Requirement: Among the entries below, how many lines have the word "does"? Answer only with the number.

>>>>

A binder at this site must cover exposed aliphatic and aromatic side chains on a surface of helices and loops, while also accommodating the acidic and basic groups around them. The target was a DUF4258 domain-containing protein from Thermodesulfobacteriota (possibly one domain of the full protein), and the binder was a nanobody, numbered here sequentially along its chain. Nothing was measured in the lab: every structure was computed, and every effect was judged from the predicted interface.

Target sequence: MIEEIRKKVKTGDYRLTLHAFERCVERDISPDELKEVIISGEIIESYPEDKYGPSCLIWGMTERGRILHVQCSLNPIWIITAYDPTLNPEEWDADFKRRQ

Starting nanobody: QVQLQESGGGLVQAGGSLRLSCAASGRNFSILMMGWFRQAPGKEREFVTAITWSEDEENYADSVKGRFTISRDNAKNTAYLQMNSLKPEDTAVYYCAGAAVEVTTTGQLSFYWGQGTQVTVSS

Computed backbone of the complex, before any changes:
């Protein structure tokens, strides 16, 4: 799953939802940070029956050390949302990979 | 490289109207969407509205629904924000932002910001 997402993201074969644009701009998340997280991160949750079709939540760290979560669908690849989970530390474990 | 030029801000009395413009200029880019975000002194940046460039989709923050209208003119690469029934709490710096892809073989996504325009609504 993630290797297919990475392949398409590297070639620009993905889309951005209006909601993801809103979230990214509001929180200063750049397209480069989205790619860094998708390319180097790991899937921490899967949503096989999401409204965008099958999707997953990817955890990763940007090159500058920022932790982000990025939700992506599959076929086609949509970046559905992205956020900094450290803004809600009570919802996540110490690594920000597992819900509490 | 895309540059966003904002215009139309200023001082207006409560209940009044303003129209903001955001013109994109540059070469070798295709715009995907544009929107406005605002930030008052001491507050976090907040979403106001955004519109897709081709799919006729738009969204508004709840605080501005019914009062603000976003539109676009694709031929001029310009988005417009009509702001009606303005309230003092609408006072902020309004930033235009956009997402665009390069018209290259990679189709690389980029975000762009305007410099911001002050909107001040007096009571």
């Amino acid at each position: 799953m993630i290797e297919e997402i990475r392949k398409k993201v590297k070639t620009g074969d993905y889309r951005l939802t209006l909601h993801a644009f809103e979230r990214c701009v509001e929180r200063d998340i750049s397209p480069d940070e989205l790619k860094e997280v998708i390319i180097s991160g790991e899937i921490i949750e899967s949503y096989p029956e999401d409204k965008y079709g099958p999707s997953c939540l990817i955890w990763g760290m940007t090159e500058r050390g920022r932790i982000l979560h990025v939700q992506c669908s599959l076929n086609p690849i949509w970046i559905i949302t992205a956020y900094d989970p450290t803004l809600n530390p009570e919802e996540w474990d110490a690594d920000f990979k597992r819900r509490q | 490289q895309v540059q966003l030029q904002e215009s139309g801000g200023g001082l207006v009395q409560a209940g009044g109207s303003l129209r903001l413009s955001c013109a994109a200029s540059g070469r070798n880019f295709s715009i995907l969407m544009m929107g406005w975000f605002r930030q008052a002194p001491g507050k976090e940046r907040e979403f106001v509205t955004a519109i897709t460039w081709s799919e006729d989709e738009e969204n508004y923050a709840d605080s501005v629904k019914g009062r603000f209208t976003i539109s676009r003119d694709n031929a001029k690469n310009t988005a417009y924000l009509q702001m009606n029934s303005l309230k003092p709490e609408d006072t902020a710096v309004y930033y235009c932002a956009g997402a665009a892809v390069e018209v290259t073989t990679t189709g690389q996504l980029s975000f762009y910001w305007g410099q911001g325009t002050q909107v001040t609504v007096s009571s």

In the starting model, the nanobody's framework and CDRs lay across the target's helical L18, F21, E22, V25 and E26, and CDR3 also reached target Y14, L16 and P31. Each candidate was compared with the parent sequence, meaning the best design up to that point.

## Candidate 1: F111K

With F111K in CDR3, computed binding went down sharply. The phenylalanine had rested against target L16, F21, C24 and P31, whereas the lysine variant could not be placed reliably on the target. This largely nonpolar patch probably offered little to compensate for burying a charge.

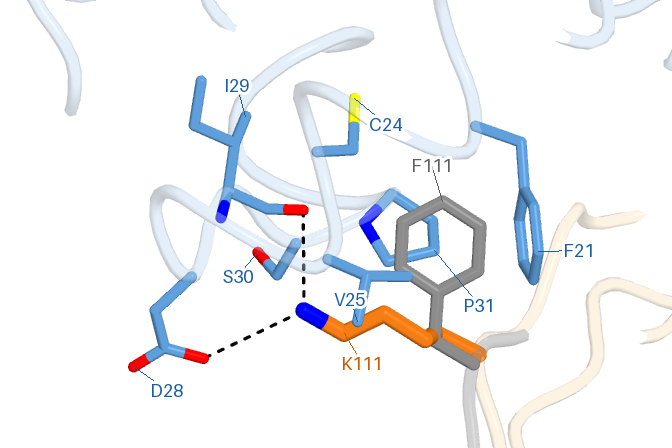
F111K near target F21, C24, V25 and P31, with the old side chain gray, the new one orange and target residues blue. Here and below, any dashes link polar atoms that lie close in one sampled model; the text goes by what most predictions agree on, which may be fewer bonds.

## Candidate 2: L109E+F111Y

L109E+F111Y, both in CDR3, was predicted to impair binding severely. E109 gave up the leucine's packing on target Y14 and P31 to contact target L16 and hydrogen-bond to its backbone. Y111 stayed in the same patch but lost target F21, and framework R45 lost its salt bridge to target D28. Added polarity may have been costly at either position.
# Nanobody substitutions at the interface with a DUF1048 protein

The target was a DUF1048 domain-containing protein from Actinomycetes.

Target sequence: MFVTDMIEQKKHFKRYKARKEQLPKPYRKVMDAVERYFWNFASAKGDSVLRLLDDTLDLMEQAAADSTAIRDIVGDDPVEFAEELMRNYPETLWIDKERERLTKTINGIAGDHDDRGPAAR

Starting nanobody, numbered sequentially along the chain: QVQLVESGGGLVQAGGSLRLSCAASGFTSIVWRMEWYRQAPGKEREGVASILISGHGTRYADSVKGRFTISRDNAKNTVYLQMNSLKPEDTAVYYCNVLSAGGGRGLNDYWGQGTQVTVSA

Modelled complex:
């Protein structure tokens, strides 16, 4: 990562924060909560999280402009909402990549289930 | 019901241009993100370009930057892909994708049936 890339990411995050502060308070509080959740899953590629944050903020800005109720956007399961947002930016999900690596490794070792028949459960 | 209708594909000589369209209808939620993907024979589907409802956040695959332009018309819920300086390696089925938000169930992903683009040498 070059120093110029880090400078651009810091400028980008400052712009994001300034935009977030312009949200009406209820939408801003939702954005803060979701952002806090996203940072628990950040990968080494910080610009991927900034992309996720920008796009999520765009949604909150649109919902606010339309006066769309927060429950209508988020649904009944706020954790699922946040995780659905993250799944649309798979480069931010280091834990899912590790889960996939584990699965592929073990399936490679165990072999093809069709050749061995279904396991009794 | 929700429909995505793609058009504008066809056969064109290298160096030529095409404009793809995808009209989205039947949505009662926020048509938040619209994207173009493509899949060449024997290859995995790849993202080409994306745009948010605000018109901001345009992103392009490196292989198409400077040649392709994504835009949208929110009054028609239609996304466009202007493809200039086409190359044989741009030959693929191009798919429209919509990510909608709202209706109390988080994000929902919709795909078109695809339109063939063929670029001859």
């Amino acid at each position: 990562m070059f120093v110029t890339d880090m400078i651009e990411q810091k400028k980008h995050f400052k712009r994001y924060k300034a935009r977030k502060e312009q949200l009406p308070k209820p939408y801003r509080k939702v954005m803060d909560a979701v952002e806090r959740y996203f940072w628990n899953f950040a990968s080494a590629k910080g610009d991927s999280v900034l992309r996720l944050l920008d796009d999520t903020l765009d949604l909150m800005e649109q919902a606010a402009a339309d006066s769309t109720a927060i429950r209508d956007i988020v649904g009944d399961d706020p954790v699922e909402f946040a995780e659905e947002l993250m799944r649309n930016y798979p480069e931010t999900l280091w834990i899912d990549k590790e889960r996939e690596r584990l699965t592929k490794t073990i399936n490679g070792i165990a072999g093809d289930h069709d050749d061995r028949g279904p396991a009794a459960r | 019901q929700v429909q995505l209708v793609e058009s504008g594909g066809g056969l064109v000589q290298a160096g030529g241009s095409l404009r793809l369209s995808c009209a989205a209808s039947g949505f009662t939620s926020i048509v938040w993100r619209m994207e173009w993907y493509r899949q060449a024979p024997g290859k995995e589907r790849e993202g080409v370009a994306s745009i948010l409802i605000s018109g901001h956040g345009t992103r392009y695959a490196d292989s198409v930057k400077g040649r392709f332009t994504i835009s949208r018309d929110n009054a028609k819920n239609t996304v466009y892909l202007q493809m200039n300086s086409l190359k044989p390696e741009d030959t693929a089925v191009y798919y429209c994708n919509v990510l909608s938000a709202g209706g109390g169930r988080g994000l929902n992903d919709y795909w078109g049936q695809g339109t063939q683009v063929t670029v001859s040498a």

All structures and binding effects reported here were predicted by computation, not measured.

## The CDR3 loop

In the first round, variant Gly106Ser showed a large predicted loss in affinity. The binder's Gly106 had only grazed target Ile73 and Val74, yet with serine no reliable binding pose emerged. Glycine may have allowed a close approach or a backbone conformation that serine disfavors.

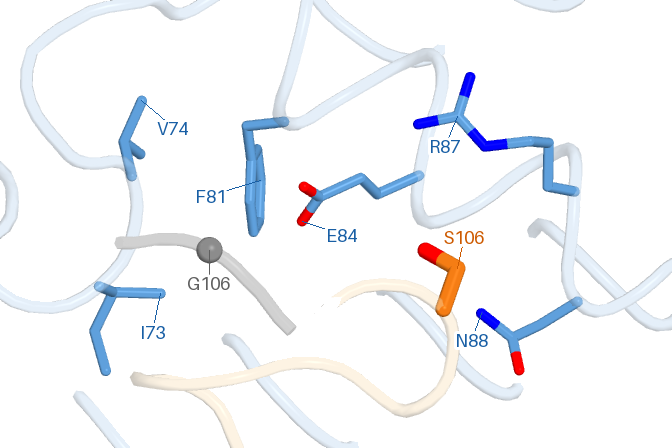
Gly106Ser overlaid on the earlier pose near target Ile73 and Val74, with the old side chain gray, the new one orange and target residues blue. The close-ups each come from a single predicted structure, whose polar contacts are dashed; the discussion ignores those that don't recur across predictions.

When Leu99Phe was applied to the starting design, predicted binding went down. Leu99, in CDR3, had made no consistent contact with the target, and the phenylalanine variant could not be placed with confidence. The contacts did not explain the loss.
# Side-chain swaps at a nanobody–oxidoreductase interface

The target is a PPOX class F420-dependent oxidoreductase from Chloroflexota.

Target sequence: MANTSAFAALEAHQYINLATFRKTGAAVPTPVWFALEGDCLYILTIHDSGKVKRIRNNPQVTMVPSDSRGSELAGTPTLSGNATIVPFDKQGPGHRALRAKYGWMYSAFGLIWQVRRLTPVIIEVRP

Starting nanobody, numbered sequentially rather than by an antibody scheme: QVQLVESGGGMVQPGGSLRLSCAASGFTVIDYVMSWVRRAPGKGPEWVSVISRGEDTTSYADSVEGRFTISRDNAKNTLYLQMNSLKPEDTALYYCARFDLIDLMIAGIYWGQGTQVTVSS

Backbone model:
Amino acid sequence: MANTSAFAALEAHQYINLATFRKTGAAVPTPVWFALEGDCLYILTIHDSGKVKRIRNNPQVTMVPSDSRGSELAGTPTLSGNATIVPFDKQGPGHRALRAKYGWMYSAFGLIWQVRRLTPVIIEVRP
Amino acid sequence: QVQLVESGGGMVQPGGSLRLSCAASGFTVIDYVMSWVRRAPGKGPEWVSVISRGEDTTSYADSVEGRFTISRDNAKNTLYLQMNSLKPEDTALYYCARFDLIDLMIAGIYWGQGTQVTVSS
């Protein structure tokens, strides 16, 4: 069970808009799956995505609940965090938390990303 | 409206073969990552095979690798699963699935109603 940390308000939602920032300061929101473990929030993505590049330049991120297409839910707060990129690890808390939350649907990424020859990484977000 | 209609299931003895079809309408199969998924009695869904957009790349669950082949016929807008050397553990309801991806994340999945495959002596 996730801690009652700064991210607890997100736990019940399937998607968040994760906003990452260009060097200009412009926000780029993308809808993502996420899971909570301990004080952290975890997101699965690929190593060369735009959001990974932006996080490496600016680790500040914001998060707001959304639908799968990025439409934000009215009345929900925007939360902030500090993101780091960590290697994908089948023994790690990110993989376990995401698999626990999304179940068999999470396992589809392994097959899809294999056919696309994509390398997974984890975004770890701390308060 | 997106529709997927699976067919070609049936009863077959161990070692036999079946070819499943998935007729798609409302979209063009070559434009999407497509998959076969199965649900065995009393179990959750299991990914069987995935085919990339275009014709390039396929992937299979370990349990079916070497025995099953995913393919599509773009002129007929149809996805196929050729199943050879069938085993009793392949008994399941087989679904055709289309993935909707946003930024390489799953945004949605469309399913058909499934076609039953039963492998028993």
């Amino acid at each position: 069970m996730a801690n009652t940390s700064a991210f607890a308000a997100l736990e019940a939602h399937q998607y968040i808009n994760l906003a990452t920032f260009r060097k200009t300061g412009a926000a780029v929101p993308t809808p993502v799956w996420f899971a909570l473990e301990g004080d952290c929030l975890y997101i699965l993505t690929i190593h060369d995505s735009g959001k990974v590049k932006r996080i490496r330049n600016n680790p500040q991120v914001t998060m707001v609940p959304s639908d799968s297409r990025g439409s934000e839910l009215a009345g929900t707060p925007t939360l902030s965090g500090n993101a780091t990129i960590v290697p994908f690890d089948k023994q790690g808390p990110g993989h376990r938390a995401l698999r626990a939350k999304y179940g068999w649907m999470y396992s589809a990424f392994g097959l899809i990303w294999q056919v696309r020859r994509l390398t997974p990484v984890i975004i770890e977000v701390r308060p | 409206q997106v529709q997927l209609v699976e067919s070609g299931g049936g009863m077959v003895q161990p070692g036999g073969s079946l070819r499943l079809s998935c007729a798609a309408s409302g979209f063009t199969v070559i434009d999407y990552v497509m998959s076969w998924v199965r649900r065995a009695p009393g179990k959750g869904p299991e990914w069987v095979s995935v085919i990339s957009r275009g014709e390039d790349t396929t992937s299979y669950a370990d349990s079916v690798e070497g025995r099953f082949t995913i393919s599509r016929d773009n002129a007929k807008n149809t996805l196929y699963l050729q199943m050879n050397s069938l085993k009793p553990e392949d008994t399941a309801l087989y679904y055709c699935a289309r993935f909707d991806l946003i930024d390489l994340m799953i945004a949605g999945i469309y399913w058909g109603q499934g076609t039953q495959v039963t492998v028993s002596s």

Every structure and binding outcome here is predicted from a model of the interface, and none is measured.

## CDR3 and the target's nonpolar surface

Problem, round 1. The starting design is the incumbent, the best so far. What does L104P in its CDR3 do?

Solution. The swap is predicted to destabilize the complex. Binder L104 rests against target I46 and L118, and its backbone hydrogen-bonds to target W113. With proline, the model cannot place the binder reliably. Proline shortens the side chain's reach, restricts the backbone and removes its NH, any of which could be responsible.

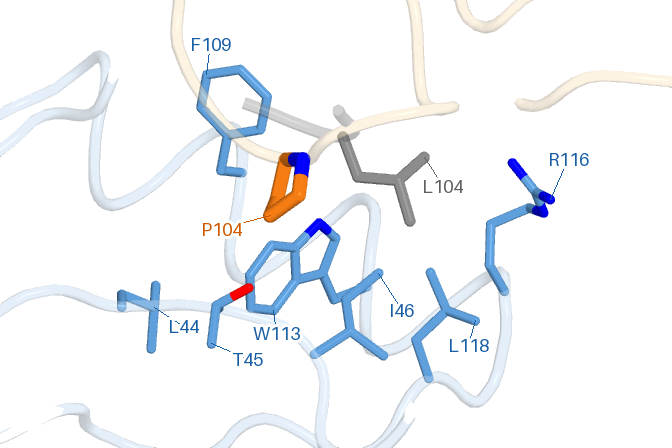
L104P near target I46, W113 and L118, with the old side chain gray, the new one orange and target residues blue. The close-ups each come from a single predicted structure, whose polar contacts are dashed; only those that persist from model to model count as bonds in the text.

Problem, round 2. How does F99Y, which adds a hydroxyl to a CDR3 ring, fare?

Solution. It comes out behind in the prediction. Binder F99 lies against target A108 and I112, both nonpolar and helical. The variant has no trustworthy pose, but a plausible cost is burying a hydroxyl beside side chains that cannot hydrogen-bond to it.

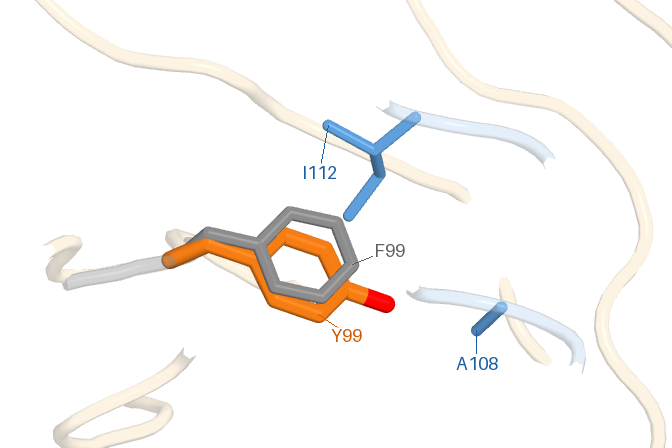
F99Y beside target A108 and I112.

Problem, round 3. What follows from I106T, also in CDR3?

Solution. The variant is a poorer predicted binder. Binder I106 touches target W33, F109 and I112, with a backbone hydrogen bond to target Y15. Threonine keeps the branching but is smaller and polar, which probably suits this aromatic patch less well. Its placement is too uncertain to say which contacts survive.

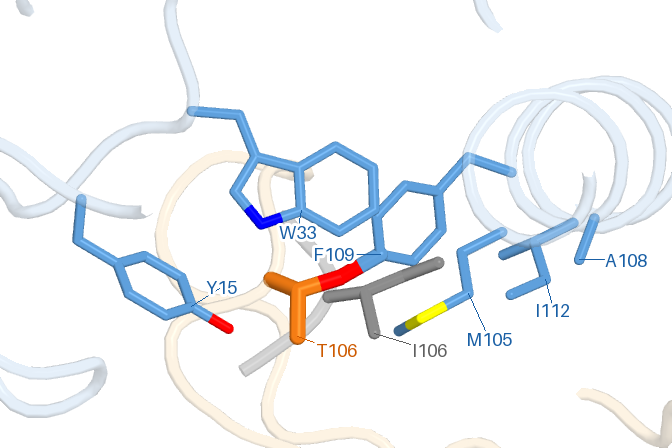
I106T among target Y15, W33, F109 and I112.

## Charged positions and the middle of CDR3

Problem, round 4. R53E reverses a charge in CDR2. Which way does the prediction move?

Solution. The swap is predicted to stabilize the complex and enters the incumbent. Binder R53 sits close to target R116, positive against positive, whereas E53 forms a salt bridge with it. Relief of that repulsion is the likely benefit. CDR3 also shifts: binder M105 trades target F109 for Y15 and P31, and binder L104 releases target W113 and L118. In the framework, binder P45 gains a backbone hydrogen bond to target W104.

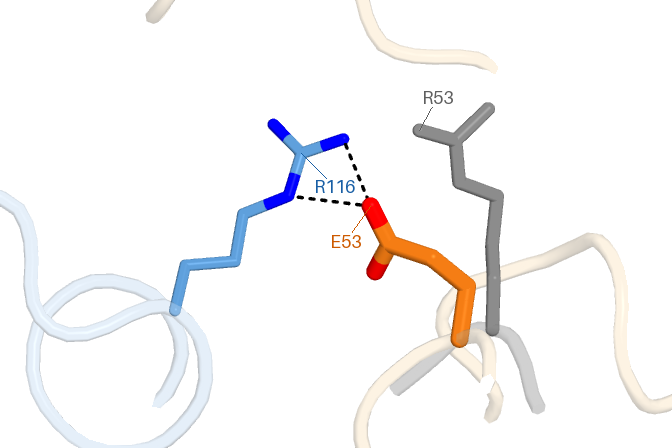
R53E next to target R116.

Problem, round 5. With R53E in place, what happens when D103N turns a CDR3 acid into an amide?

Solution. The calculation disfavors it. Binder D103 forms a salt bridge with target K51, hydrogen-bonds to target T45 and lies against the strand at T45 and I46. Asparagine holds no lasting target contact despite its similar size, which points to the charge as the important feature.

<<<<

Problem solution: 3